Segment Start: Input

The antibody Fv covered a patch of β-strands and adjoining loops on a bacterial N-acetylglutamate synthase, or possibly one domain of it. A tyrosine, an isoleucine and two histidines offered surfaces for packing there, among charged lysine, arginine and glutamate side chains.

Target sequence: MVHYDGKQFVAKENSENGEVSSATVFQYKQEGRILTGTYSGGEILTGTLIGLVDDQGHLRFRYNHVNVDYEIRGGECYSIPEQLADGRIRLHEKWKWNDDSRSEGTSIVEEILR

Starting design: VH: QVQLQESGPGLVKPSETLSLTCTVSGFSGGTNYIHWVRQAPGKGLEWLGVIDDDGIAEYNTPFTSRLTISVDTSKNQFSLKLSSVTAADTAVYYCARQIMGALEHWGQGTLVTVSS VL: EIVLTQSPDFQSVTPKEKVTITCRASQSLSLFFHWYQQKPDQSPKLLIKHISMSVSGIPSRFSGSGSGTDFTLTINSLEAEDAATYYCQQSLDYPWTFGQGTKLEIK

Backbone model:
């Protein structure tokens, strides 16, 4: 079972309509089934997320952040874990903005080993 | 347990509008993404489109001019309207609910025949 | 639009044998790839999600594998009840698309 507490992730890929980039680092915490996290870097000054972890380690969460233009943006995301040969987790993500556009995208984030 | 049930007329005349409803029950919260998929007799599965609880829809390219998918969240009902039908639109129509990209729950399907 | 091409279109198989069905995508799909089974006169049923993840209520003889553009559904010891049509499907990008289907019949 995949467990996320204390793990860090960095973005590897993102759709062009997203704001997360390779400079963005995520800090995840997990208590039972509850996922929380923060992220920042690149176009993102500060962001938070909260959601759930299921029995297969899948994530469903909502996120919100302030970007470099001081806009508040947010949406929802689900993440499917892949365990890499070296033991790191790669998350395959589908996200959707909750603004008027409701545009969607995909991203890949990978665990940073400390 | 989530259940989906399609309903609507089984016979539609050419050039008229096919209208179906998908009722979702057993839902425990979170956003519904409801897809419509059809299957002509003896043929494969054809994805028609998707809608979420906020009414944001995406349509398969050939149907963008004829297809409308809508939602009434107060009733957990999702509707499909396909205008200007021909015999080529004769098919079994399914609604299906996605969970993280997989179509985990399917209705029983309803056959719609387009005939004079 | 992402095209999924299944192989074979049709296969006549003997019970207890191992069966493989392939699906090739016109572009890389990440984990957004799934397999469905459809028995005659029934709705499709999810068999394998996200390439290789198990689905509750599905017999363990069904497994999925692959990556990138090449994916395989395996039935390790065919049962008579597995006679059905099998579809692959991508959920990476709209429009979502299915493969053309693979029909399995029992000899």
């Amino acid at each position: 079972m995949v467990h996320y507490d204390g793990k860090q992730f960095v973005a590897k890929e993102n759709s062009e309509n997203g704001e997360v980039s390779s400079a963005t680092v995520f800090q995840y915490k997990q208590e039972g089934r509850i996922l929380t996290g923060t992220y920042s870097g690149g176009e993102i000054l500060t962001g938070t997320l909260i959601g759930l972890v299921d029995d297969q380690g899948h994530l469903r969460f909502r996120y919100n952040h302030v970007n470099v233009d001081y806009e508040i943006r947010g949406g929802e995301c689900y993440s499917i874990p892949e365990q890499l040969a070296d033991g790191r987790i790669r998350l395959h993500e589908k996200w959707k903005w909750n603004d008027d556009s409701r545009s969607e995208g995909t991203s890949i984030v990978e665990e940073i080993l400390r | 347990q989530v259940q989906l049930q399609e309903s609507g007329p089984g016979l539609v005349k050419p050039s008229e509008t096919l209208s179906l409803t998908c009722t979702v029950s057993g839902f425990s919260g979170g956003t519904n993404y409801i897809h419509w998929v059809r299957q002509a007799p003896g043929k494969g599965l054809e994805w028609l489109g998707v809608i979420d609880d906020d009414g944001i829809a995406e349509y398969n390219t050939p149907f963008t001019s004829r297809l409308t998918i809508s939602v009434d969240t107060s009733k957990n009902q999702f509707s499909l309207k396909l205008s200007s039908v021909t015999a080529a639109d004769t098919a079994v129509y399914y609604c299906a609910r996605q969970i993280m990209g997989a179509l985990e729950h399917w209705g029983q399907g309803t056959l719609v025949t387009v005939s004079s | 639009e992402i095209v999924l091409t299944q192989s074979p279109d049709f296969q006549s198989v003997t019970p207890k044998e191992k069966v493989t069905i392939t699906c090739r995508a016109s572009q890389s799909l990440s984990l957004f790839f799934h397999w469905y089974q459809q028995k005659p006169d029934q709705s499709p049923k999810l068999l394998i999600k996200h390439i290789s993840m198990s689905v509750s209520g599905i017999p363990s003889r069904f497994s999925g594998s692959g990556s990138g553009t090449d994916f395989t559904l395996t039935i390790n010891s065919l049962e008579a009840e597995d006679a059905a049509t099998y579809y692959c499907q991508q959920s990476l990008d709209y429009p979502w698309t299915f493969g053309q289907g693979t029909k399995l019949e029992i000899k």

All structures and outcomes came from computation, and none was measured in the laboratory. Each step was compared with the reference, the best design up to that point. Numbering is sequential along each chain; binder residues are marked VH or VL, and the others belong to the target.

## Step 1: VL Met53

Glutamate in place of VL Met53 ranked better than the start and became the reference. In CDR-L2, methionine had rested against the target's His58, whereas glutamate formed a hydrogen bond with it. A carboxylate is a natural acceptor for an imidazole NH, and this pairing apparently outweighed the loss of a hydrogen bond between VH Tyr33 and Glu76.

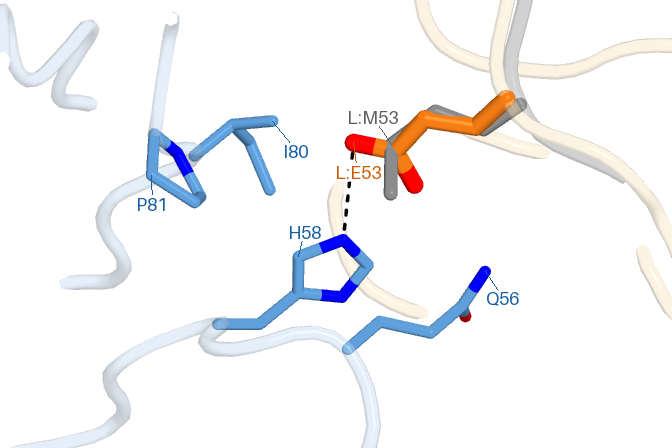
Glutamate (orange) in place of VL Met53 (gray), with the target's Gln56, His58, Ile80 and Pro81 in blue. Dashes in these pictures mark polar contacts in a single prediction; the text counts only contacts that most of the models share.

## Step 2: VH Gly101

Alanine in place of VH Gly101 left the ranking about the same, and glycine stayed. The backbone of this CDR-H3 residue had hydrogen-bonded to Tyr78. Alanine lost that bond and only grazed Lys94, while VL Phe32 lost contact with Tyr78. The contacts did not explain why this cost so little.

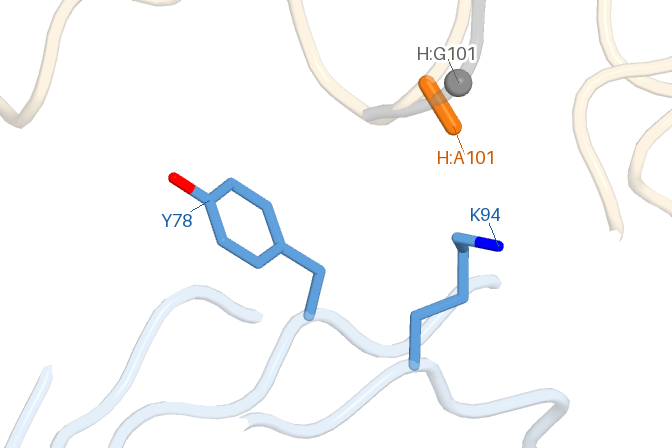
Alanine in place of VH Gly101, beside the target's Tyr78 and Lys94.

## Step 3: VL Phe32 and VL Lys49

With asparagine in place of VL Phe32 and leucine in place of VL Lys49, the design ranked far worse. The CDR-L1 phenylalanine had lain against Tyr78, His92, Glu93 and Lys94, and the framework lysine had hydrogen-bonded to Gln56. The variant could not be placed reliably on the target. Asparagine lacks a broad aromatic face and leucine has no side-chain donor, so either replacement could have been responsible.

Segment End: Input
Segment Start: Input

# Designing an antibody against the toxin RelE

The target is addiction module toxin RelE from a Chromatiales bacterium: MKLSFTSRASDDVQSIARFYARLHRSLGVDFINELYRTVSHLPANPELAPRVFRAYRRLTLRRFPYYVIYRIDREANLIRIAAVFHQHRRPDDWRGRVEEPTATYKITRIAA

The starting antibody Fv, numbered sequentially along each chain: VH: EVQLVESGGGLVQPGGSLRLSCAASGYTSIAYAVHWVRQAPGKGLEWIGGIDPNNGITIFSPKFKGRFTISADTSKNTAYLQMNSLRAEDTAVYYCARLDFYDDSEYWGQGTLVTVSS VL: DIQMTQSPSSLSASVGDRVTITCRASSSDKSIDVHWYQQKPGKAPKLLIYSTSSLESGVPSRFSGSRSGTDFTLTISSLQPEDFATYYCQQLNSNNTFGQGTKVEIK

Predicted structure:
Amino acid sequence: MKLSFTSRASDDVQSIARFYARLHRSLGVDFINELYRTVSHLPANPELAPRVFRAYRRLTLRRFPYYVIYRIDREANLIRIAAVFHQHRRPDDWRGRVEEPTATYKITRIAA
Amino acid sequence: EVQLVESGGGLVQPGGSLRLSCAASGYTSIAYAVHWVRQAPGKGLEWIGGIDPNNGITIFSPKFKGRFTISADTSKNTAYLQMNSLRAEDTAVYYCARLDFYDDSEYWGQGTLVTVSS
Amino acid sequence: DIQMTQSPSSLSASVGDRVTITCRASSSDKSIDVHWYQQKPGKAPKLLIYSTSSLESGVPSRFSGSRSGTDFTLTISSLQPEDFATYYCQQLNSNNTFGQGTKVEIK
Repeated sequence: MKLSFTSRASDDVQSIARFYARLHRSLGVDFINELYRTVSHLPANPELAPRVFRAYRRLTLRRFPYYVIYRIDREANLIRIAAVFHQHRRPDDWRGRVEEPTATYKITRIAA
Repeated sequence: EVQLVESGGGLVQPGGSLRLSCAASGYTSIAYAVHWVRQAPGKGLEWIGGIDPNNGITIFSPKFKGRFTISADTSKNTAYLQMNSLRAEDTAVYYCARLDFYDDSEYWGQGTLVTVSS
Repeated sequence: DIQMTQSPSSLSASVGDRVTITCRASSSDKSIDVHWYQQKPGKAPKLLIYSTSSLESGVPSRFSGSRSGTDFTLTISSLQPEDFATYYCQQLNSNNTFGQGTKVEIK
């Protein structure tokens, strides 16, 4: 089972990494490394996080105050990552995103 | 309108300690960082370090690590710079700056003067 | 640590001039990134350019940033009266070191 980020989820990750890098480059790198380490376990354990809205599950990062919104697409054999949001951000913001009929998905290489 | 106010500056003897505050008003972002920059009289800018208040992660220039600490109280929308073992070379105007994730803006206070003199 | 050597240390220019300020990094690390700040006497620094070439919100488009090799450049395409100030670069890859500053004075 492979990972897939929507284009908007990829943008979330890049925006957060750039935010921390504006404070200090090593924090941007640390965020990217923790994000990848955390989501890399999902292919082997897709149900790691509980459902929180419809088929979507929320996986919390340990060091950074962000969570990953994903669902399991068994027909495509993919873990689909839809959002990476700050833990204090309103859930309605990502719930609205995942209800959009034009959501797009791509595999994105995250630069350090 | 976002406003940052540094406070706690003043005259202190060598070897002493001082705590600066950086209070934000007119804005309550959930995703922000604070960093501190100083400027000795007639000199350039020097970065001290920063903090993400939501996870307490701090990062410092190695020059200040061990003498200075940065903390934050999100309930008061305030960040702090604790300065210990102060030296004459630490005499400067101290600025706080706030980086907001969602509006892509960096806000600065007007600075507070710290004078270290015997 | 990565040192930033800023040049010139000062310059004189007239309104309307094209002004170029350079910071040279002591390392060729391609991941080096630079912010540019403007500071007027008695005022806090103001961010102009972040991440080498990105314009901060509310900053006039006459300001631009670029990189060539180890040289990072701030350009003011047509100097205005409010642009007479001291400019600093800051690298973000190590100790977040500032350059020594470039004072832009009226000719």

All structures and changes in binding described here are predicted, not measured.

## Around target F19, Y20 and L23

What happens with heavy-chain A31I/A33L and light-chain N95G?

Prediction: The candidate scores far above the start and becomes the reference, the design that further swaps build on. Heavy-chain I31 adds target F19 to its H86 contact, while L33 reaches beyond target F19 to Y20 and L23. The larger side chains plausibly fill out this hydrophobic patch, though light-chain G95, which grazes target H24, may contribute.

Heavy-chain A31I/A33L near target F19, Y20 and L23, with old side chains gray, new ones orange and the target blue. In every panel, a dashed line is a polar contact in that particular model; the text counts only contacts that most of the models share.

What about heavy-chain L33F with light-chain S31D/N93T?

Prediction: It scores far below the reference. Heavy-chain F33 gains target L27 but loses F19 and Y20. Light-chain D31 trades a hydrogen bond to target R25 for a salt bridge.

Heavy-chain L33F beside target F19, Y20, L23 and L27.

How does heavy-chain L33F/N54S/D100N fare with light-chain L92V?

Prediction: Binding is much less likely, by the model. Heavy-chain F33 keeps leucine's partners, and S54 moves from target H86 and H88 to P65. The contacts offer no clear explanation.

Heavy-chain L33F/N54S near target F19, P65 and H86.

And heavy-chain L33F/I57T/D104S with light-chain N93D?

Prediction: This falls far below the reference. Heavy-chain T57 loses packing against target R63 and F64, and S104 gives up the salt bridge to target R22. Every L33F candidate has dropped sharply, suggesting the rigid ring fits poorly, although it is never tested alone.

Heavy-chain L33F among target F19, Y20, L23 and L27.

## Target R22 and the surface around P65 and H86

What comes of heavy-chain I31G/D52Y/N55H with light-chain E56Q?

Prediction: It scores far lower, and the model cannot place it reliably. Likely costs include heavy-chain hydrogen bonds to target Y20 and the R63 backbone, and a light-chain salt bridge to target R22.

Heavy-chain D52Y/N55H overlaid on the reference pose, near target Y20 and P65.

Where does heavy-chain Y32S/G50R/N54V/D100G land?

Segment End: Input
Segment Start: Input

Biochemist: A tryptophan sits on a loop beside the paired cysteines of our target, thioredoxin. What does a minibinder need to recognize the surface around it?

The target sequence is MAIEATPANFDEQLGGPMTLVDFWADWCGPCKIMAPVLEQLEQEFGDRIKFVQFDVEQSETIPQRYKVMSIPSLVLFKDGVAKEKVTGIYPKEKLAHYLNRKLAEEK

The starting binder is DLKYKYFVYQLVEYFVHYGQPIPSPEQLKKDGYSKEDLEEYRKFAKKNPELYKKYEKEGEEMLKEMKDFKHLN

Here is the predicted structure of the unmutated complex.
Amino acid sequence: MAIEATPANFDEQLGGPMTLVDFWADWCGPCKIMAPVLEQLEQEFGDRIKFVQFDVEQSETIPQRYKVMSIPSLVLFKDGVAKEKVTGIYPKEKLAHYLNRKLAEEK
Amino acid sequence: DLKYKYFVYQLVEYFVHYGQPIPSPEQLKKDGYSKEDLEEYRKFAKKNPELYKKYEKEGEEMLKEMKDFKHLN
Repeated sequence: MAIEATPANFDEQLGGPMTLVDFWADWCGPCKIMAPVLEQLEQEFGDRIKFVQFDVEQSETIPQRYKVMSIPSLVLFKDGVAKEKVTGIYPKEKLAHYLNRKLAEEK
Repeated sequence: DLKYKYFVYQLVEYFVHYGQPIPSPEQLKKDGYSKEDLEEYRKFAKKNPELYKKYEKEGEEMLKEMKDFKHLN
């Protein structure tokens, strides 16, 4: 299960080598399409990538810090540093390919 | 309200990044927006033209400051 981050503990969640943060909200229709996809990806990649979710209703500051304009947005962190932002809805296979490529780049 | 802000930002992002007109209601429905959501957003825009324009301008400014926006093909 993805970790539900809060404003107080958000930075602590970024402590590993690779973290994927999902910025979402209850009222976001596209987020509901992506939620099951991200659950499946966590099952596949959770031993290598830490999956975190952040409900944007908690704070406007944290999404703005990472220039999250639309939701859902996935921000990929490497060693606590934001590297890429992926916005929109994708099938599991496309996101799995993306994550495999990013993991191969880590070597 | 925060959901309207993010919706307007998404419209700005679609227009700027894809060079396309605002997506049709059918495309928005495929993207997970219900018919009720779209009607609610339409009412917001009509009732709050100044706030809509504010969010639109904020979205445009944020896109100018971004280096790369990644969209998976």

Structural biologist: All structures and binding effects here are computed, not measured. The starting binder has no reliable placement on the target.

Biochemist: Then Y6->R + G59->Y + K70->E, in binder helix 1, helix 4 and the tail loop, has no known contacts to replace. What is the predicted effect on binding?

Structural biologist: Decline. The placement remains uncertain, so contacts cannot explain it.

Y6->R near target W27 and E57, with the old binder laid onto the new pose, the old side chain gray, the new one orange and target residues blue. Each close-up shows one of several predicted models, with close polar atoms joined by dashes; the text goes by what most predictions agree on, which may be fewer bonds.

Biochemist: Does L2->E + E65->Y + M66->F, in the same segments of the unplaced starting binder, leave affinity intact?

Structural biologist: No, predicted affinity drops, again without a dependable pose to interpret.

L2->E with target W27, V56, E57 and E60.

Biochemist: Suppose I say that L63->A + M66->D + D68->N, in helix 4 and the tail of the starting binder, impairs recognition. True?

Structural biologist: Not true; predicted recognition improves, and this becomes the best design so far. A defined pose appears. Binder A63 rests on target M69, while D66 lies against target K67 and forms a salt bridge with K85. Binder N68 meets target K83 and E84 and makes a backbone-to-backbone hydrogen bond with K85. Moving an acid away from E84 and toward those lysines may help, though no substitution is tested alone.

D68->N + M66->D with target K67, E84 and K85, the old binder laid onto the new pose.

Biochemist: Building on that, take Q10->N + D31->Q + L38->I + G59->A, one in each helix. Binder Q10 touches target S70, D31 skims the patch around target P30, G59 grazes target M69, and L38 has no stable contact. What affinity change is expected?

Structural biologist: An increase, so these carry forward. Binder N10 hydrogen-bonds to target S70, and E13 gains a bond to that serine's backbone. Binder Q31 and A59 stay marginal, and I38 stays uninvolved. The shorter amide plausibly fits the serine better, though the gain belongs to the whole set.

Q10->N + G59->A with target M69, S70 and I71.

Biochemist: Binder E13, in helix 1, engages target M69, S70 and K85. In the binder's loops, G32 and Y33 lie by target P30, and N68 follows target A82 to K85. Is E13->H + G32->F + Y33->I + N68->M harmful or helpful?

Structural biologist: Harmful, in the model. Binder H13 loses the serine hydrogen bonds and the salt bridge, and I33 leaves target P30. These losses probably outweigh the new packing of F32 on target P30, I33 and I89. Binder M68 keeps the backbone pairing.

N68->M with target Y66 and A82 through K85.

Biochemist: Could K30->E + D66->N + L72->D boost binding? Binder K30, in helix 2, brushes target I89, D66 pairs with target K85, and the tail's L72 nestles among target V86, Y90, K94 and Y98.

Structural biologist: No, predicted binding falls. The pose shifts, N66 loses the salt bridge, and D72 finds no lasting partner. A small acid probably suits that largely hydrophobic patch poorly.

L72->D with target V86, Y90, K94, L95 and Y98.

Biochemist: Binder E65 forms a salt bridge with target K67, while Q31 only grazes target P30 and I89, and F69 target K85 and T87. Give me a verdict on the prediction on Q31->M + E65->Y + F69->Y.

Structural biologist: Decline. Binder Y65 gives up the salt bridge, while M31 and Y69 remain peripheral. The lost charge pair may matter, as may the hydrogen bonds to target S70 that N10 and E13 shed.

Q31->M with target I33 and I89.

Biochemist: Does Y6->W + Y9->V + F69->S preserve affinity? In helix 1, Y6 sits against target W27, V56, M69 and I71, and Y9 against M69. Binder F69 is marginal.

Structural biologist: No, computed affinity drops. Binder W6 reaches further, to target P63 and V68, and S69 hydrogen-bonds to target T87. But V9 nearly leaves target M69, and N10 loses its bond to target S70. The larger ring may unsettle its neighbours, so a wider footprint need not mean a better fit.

Segment End: Input

To do: Nothing should appear in the answer except the lines above from the line with "D68->N + M66->D" through the line with "Q10->N + G59->A with target M69, S70 and I71.", both included, written out exactly.

Solution for this task:
D68->N + M66->D with target K67, E84 and K85, the old binder laid onto the new pose.

Biochemist: Building on that, take Q10->N + D31->Q + L38->I + G59->A, one in each helix. Binder Q10 touches target S70, D31 skims the patch around target P30, G59 grazes target M69, and L38 has no stable contact. What affinity change is expected?

Structural biologist: An increase, so these carry forward. Binder N10 hydrogen-bonds to target S70, and E13 gains a bond to that serine's backbone. Binder Q31 and A59 stay marginal, and I38 stays uninvolved. The shorter amide plausibly fits the serine better, though the gain belongs to the whole set.

Q10->N + G59->A with target M69, S70 and I71.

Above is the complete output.